啥人啊这是,那语气就跟盼着我快死似的。不过很快我就被另一个问题大大惊了一下,突然发现他们说的居然是一种听起来很陌生的语言,我敢保证是我以前从来都没听说过的,更奇怪的是我竟然能明白它的意思,他们说的话我都能听懂。这是哪国语言?搜遍脑子里那点小外语知识,也没找到跟此有关的任何东西。
“那就好,好好伺候着,醒了再告诉我”低沉男声又说了一句,语气里却透着一股说不出的生硬,威严。
“宫主慢走。”娘娘腔恭敬的说声。
动动头,看见两个人影向门口走去,胸前又是一阵剧烈疼痛。我使劲想张口说话,可就是说不出来,眼也睁不开,看不清楚眼前的东西,有那么一瞬间感觉自己意识都是模糊的,也许是在做梦,既然这样还是不要费力了,闭了眼继续睡觉。现在我是病人,而病人是老大,那些乱七八糟的闲事就不劳老大我费心咯。
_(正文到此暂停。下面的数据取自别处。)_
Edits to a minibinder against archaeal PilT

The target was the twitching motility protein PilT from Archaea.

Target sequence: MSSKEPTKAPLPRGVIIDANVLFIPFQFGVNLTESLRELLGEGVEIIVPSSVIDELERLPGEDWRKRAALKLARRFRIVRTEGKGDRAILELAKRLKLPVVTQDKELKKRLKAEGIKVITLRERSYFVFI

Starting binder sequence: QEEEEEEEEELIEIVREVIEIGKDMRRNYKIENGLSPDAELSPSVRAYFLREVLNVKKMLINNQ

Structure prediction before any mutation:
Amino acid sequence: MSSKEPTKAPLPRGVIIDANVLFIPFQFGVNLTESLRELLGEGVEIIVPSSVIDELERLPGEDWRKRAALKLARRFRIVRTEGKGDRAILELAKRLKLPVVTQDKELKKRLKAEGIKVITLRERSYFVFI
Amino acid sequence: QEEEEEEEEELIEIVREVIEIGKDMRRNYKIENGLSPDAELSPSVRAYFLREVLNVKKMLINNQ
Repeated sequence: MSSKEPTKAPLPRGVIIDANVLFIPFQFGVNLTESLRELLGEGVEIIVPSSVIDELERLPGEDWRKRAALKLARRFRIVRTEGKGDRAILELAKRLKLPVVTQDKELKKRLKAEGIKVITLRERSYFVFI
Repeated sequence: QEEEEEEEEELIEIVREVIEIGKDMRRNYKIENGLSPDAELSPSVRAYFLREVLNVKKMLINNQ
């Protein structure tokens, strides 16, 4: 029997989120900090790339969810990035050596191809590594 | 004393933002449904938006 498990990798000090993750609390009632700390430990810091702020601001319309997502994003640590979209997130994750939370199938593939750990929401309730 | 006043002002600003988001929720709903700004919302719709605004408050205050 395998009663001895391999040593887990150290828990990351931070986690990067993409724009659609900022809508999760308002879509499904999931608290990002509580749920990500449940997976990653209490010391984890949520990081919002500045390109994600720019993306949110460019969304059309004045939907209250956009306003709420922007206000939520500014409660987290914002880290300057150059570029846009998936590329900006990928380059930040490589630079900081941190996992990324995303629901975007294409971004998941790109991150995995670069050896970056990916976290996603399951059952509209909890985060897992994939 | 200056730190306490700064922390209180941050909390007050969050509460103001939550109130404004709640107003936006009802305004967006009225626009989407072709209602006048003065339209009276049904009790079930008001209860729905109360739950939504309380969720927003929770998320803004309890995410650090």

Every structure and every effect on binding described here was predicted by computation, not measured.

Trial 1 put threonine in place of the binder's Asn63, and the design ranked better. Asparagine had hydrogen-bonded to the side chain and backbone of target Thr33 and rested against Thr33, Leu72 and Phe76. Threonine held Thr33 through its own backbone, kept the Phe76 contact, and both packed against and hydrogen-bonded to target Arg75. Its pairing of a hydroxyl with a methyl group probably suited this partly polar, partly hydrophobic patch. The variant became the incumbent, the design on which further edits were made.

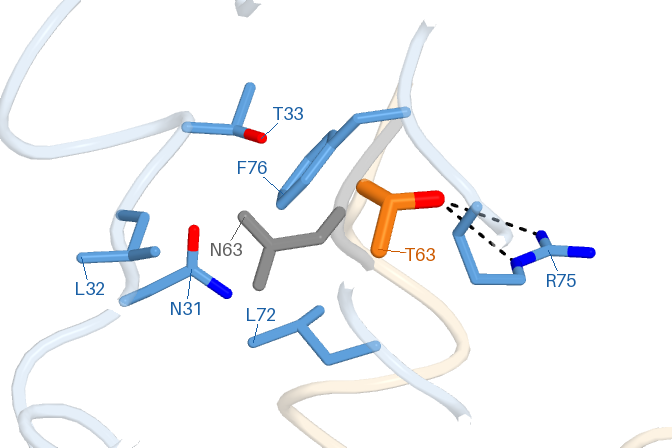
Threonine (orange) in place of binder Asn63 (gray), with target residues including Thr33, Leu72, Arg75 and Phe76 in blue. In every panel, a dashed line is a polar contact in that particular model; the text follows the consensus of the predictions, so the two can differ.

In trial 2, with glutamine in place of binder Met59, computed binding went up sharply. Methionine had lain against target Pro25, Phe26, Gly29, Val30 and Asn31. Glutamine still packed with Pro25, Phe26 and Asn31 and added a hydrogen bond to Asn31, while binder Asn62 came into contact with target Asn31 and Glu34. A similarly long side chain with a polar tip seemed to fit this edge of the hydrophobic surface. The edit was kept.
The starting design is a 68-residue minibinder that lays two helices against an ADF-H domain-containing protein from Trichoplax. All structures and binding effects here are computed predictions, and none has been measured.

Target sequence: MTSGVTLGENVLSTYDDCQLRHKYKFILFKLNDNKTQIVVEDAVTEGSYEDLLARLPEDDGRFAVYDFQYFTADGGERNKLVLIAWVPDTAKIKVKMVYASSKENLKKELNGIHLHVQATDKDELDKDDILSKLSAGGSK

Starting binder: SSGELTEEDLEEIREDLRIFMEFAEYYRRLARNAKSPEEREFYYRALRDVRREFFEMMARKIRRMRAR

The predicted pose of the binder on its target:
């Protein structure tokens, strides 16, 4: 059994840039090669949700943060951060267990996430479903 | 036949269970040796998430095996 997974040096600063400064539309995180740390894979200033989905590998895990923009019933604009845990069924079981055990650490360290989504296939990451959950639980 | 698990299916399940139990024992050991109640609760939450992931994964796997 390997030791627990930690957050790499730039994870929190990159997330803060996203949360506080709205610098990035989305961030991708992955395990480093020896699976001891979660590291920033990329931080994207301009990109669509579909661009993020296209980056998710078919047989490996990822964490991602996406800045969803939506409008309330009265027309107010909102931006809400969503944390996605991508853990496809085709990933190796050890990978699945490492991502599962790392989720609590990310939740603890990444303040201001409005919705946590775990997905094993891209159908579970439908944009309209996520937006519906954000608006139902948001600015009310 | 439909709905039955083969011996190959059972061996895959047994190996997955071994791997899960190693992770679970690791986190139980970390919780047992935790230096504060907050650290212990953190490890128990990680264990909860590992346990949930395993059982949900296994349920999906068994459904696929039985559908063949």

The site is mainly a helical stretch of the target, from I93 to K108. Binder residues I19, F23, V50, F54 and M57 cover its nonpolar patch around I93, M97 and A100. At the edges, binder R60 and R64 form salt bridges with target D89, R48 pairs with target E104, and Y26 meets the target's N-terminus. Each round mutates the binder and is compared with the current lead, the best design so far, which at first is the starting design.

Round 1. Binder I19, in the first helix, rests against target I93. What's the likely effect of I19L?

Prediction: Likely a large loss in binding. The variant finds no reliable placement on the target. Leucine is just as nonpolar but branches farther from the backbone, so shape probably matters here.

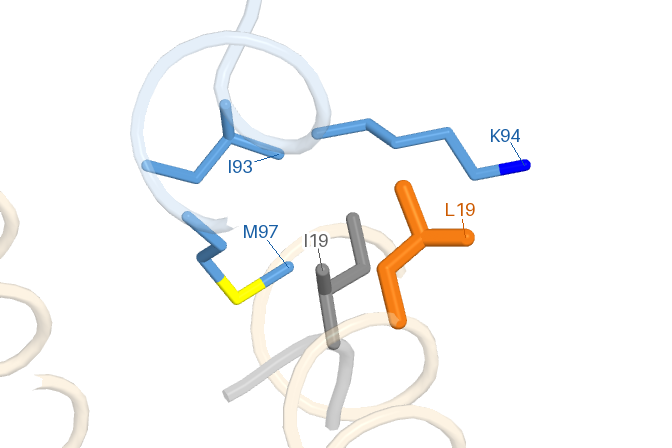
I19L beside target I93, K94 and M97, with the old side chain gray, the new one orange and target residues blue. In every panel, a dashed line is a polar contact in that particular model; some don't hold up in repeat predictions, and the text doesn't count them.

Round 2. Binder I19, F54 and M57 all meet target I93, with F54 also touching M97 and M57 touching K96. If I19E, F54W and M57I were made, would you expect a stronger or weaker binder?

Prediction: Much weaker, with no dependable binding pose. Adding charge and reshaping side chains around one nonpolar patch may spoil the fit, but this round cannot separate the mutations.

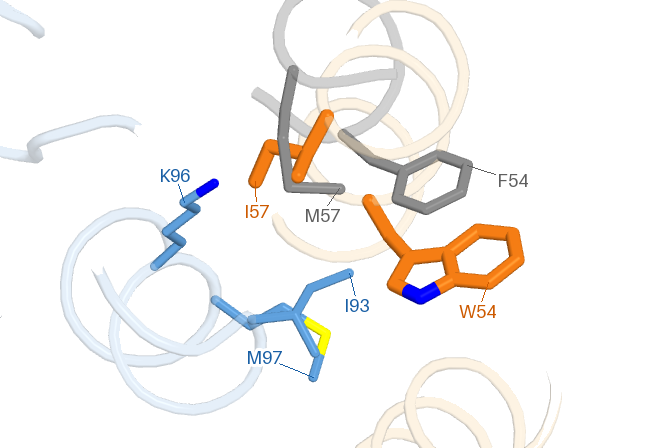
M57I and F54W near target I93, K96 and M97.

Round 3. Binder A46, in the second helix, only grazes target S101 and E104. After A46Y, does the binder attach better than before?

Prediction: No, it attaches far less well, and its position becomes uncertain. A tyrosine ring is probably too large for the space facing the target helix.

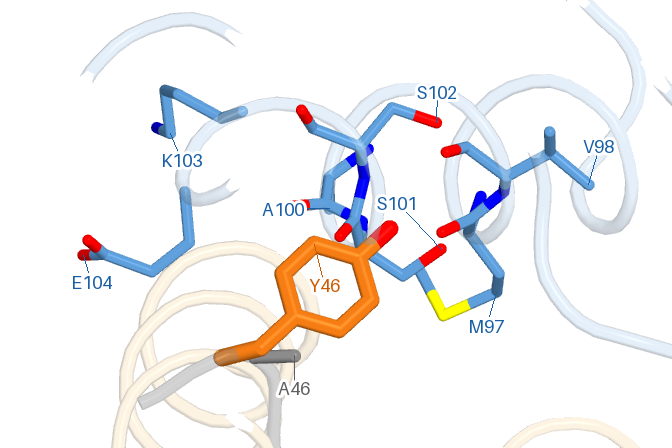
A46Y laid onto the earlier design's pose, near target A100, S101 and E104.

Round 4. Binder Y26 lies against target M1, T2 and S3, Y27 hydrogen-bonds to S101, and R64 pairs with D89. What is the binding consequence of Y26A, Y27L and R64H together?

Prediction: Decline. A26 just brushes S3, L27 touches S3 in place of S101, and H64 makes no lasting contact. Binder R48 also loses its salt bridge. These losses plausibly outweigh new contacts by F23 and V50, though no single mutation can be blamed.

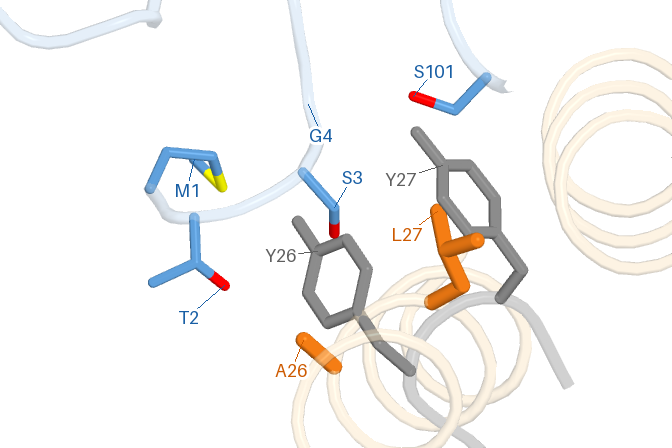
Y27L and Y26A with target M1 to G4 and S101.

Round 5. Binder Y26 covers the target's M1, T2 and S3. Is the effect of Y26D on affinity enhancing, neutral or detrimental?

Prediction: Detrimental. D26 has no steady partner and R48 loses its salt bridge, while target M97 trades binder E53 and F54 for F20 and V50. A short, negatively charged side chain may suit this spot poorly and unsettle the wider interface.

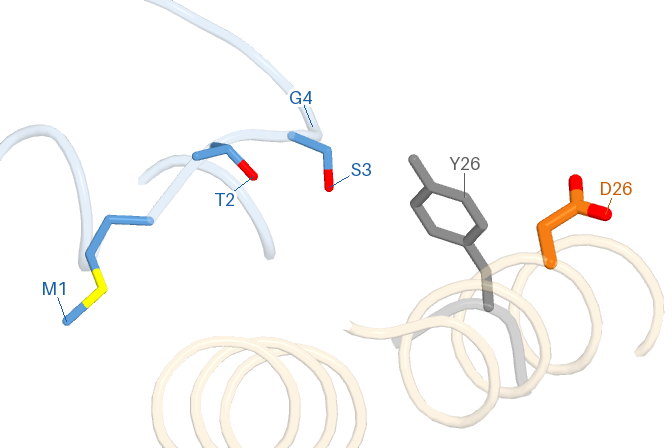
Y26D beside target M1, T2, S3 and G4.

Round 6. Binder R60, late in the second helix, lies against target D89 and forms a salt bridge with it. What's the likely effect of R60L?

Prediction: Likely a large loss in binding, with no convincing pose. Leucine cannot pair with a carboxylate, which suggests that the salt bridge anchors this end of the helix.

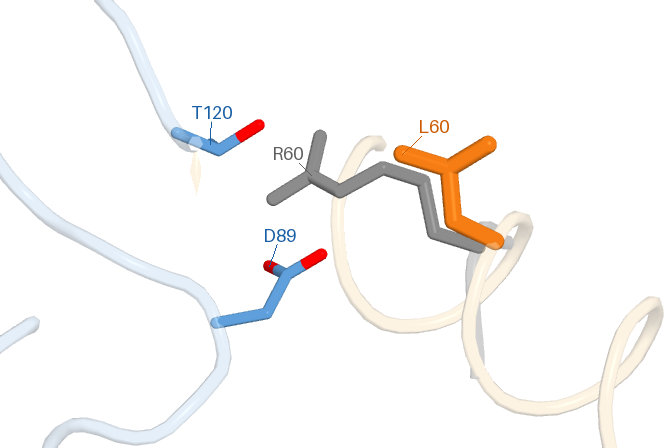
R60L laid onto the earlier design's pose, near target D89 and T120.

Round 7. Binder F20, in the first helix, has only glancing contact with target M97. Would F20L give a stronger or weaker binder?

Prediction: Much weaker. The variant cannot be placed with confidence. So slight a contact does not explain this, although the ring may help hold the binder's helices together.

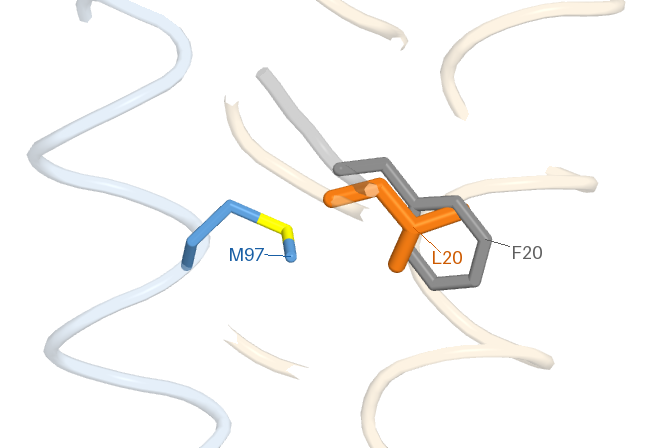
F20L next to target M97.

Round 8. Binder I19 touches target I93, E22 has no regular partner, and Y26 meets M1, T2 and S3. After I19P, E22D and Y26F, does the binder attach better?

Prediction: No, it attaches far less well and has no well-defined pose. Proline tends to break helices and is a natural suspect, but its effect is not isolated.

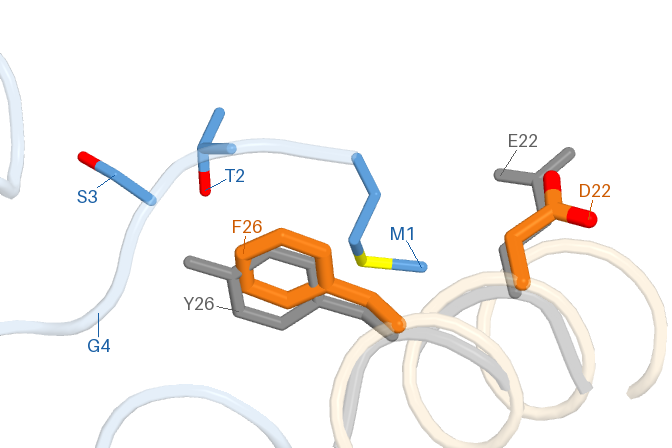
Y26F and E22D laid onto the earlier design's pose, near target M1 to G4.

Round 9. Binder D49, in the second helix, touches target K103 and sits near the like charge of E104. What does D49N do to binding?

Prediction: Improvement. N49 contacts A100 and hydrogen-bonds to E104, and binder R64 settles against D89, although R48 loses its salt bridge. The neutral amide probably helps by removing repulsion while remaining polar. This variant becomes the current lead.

也不知道睡了多久,昏昏沉沉从梦里醒来,感觉有些饿了,缓缓睁眼,这次倒是很轻快地就撑开俩粘着的眼皮。
“您醒了?”一个人影扑过来趴在床边,很关心的问我,“是不是还很疼?”
呆滞呆滞,脑子瞬间罢工,一片空白……
大红绸缎丝质长袍,随意飘洒的长发披在肩上,腰间束一条紫带,鹅形脸蛋,弯眉细眼,如雪肌肤白里透着微红,好俊俏的美人儿,面带微笑,别说是男人,就连我这个女人都有怦然心动的感觉。
两眼很恍惚的向四周看了看,木门木窗木椅木桌,估计我身下这床也是木的。
收回目光问他,“你是谁?”我嘴里说出的居然也是那种陌生的语言,我怎么会说这种语言?怎么可能?怎么可能啊?更让人不可思议的是我的声音,软绵细腻,委婉动听,这声音是从我嘴里吐出来的?
“你是谁?”我又重复了一遍刚才说的话,其实是为了证实下听力是不是有问题,没错,那声音果然是从我嘴里发出的,虽然声音大了点,但仍然柔媚动听。
她瞬间惊愕一下,一手放在我额头上摸摸,嘴里低喃,“不发烧了啊,怎么说起胡话来了?”细长的手指抚在额上柔软细滑,感觉真好。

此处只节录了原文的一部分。